不过要是他们真的有矛盾,自己还这么上赶着打亲情牌,这岂不是适得其反?
景尧不免有些慌了。
……
许安橙缓缓睁开眼,看着景尧走了之后便空旷安静的病房,不知道为什么反而在如此安静的情况下自己偏偏睡不着了。
脑海里回荡着的都是那天夜晚之中柔声劝慰着自己温柔的声音,虽然已经过去了好久,但是她很坚信,那天并不是自己做梦而已。
想着许安橙缓缓地坐直了身子,虽然那个川淮医生说过自己可以下床了,但是在动作的时候还是难免牵扯到自己的木仓口,忍不住地皱了皱眉。
许安橙有些僵硬地抬手扶着桌子,只觉得额前冒了些许虚汗才堪堪站直了身子,垂眸看着自己身上几乎缠满了的绷带。
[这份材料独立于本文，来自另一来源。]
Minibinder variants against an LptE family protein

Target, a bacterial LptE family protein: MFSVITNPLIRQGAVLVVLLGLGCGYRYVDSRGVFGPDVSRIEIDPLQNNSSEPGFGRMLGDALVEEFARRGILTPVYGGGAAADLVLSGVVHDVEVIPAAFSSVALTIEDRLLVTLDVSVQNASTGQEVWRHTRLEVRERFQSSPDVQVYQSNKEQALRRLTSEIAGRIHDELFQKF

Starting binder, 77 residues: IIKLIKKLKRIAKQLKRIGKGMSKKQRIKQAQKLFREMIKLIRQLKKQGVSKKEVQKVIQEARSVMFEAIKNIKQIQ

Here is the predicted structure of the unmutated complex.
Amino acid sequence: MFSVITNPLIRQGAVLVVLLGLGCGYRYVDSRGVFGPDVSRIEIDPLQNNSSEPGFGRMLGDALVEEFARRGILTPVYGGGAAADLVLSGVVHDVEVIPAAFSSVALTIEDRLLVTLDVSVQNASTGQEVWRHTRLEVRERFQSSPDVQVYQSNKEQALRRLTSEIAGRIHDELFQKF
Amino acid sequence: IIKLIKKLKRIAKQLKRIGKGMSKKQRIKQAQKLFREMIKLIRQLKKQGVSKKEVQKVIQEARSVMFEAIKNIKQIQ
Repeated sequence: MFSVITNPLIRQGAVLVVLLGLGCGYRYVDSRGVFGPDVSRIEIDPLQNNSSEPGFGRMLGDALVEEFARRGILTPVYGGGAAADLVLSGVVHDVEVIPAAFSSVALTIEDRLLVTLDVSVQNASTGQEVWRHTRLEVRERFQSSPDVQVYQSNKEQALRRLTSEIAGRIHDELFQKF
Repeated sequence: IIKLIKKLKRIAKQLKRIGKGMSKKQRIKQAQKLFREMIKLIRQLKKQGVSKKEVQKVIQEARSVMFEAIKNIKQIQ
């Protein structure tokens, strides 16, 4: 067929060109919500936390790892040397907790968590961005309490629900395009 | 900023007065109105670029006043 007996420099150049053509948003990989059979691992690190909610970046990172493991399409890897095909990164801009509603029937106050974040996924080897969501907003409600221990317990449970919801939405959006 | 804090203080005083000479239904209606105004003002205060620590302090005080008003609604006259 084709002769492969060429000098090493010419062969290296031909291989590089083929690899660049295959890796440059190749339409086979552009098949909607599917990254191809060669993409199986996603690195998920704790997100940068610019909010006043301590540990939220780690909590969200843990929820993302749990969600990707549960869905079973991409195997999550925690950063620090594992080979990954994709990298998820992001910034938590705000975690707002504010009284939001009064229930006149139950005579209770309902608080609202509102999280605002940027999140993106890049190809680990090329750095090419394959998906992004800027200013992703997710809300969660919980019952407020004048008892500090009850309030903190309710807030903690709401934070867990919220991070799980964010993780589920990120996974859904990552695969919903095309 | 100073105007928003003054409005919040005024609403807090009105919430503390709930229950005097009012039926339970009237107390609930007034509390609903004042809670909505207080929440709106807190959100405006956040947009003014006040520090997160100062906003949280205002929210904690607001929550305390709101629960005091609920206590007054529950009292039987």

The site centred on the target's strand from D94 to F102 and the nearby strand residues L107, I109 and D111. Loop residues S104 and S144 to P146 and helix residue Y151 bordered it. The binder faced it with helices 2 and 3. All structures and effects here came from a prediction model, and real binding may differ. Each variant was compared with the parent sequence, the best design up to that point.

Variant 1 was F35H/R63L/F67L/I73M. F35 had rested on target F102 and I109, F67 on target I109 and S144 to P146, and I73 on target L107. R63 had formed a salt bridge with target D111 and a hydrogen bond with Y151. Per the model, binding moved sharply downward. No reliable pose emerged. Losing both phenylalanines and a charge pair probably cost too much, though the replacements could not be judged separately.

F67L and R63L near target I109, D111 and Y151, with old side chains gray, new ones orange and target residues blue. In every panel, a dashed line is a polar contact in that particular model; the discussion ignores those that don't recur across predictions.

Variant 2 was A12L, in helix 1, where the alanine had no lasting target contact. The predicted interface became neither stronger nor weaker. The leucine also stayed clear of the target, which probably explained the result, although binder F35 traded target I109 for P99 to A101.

当自己醒过来的时候要说是害怕也不是没有的,她也曾经疑惑过自己到底为什么会身上有这么多的伤口,为什么自己会忘记一切。
包括自己到底应该相信谁。
可是没有人能够给自己一个准确的答案。
所以她只能沉默,自己慢慢摸索,究竟应该相信谁才对。
“咦?许安橙?”
等到景尧回来的时候,便只看到空旷的病房,和带着些许温度的病床。
微微颤动的睫毛缓缓睁开,看着不知道从什么时候开始便在自己旁边的男人,许安橙也不由得沉默了下来。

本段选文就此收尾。